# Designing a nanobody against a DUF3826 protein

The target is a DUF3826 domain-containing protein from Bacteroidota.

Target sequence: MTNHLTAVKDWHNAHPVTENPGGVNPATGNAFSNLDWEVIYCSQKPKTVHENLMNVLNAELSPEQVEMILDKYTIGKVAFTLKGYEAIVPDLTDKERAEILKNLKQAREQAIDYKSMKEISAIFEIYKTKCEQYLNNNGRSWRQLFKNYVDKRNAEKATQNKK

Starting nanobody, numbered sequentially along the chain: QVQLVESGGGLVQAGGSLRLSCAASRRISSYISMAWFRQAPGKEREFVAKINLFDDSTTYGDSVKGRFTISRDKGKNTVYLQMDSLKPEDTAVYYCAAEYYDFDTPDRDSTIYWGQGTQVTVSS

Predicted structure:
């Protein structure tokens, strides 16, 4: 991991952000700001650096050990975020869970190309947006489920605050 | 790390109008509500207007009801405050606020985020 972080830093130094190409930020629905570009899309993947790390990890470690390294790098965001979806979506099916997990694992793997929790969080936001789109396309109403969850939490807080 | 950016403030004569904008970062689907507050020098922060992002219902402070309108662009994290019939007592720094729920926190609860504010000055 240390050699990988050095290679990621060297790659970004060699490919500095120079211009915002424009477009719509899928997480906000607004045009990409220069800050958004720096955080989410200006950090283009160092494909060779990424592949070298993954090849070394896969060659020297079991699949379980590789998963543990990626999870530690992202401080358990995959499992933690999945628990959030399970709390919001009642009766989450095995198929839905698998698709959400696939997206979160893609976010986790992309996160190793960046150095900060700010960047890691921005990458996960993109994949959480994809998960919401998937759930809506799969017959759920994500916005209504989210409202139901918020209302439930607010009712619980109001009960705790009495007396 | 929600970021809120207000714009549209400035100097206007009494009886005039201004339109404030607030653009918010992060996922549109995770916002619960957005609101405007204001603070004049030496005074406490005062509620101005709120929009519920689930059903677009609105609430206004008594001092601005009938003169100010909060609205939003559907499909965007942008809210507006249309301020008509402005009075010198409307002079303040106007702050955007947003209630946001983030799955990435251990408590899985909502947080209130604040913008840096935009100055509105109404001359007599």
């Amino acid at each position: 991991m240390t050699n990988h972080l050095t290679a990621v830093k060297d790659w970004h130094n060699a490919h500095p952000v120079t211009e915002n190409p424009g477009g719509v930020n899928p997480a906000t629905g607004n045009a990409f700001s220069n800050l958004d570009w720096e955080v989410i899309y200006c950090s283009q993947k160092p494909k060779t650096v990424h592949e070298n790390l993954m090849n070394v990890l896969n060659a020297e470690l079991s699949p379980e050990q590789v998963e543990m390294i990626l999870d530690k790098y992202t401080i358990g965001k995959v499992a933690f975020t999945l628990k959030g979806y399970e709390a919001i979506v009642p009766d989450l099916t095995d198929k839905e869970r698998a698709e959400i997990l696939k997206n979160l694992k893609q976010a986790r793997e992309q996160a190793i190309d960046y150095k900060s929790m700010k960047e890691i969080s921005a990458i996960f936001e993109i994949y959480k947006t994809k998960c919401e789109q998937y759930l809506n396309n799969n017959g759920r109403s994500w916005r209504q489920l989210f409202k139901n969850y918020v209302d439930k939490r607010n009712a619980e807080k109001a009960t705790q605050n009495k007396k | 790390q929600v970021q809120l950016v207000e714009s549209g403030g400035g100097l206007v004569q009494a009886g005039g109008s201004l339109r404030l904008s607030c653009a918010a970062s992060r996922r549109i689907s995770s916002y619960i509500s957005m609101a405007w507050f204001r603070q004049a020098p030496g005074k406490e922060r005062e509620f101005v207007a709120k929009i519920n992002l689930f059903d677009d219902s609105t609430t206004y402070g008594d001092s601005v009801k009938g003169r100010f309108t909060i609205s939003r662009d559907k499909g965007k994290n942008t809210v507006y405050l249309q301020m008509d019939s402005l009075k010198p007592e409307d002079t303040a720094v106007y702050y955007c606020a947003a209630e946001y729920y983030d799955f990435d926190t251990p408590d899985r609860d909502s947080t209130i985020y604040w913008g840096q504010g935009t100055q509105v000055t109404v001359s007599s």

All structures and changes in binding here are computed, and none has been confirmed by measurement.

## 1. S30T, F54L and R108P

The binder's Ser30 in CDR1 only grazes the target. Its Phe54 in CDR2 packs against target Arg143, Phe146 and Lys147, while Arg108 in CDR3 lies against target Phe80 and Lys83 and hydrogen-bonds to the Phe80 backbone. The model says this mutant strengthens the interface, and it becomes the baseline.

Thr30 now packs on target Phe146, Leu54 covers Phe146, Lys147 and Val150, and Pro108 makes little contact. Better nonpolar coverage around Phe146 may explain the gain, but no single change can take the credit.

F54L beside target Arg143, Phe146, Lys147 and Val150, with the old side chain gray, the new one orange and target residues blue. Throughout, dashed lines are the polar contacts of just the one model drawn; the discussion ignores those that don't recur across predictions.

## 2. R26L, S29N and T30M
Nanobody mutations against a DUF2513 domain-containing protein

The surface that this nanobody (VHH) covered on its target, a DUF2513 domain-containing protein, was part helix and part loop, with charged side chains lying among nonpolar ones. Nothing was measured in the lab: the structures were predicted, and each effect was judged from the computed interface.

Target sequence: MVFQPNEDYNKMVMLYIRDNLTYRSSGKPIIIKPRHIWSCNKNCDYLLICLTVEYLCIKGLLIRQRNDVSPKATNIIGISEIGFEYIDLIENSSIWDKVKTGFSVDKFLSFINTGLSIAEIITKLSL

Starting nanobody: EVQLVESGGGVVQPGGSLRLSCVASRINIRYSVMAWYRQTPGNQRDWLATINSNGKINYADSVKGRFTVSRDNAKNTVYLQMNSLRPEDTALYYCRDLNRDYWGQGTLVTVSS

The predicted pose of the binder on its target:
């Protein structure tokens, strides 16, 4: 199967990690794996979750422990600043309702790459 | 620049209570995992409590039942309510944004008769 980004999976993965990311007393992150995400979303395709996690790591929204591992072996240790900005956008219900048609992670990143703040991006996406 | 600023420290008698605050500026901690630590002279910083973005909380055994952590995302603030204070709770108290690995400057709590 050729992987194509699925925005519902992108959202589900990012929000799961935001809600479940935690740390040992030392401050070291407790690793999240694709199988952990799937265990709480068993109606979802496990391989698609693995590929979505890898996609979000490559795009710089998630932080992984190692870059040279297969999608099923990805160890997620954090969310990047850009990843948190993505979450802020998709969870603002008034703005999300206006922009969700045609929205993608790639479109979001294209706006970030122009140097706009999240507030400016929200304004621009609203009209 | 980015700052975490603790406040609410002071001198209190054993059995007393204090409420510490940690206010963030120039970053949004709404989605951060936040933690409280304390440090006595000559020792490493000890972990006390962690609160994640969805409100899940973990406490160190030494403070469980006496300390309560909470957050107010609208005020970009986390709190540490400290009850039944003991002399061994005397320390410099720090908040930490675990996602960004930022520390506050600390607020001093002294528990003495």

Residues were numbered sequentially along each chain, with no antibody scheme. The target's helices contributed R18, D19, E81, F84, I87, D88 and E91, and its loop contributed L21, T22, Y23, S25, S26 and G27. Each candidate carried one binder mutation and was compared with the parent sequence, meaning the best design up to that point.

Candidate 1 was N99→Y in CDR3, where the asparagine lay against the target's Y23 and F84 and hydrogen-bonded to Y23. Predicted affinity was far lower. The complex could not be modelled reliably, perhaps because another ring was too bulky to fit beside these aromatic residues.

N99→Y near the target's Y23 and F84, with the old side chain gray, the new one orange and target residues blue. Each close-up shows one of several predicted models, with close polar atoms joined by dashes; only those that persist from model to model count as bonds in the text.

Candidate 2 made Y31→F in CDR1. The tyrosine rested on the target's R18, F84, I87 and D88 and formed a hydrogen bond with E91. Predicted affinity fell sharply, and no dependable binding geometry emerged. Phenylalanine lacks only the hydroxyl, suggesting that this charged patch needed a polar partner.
------------------------------------------------
→ EXERCISE
The answer should be one number only: how many lines in the listing hold "computed".

→ RESULT BELOW
2